Problem statement »
Without pictures, retype the following entries exactly.

*** Opening Data provided ***

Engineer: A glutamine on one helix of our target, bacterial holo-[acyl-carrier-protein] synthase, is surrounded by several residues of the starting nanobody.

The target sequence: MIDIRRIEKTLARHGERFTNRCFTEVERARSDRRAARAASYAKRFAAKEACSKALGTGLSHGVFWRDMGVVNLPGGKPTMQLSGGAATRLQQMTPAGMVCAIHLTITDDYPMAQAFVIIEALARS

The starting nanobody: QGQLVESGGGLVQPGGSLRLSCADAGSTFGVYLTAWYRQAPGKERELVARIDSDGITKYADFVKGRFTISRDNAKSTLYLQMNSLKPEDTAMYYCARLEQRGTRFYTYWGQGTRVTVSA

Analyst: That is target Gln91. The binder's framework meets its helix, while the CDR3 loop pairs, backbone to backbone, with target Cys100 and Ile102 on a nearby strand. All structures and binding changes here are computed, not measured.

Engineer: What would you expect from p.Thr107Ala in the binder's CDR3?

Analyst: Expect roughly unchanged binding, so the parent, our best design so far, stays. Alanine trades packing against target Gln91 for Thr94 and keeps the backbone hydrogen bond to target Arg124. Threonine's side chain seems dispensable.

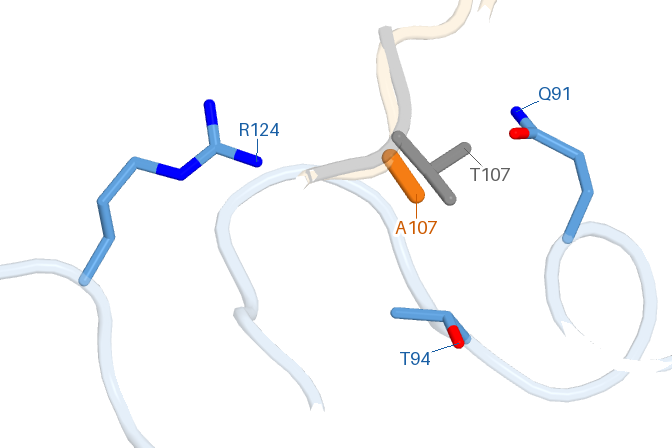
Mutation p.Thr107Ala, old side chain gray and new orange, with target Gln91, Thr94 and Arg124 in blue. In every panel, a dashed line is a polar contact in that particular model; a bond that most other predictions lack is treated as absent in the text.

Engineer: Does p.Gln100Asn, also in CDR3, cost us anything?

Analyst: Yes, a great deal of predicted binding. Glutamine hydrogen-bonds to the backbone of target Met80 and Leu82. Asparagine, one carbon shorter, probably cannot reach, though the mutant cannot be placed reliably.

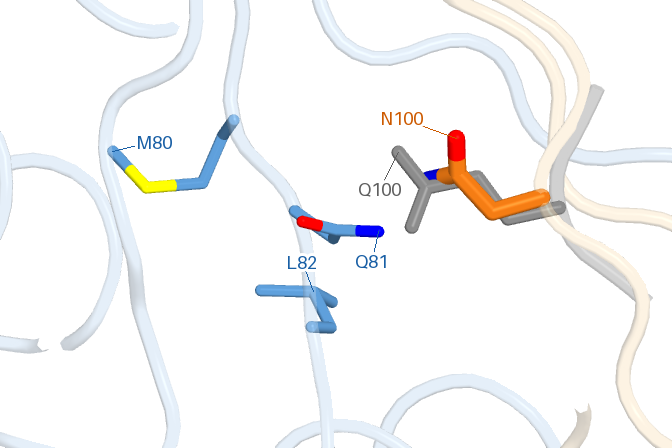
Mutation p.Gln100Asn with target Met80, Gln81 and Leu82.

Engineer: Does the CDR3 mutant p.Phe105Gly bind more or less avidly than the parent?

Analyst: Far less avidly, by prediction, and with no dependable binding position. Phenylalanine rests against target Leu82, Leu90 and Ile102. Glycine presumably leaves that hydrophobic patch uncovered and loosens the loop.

*** Closing Data provided ***

Solution for this exercise »
Engineer: A glutamine on one helix of our target, bacterial holo-[acyl-carrier-protein] synthase, is surrounded by several residues of the starting nanobody.

The target sequence: MIDIRRIEKTLARHGERFTNRCFTEVERARSDRRAARAASYAKRFAAKEACSKALGTGLSHGVFWRDMGVVNLPGGKPTMQLSGGAATRLQQMTPAGMVCAIHLTITDDYPMAQAFVIIEALARS

The starting nanobody: QGQLVESGGGLVQPGGSLRLSCADAGSTFGVYLTAWYRQAPGKERELVARIDSDGITKYADFVKGRFTISRDNAKSTLYLQMNSLKPEDTAMYYCARLEQRGTRFYTYWGQGTRVTVSA

Analyst: That is target Gln91. The binder's framework meets its helix, while the CDR3 loop pairs, backbone to backbone, with target Cys100 and Ile102 on a nearby strand. All structures and binding changes here are computed, not measured.

Engineer: What would you expect from p.Thr107Ala in the binder's CDR3?

Analyst: Expect roughly unchanged binding, so the parent, our best design so far, stays. Alanine trades packing against target Gln91 for Thr94 and keeps the backbone hydrogen bond to target Arg124. Threonine's side chain seems dispensable.

Mutation p.Thr107Ala, old side chain gray and new orange, with target Gln91, Thr94 and Arg124 in blue. In every panel, a dashed line is a polar contact in that particular model; a bond that most other predictions lack is treated as absent in the text.

Engineer: Does p.Gln100Asn, also in CDR3, cost us anything?

Analyst: Yes, a great deal of predicted binding. Glutamine hydrogen-bonds to the backbone of target Met80 and Leu82. Asparagine, one carbon shorter, probably cannot reach, though the mutant cannot be placed reliably.

Mutation p.Gln100Asn with target Met80, Gln81 and Leu82.

Engineer: Does the CDR3 mutant p.Phe105Gly bind more or less avidly than the parent?

Analyst: Far less avidly, by prediction, and with no dependable binding position. Phenylalanine rests against target Leu82, Leu90 and Ile102. Glycine presumably leaves that hydrophobic patch uncovered and loosens the loop.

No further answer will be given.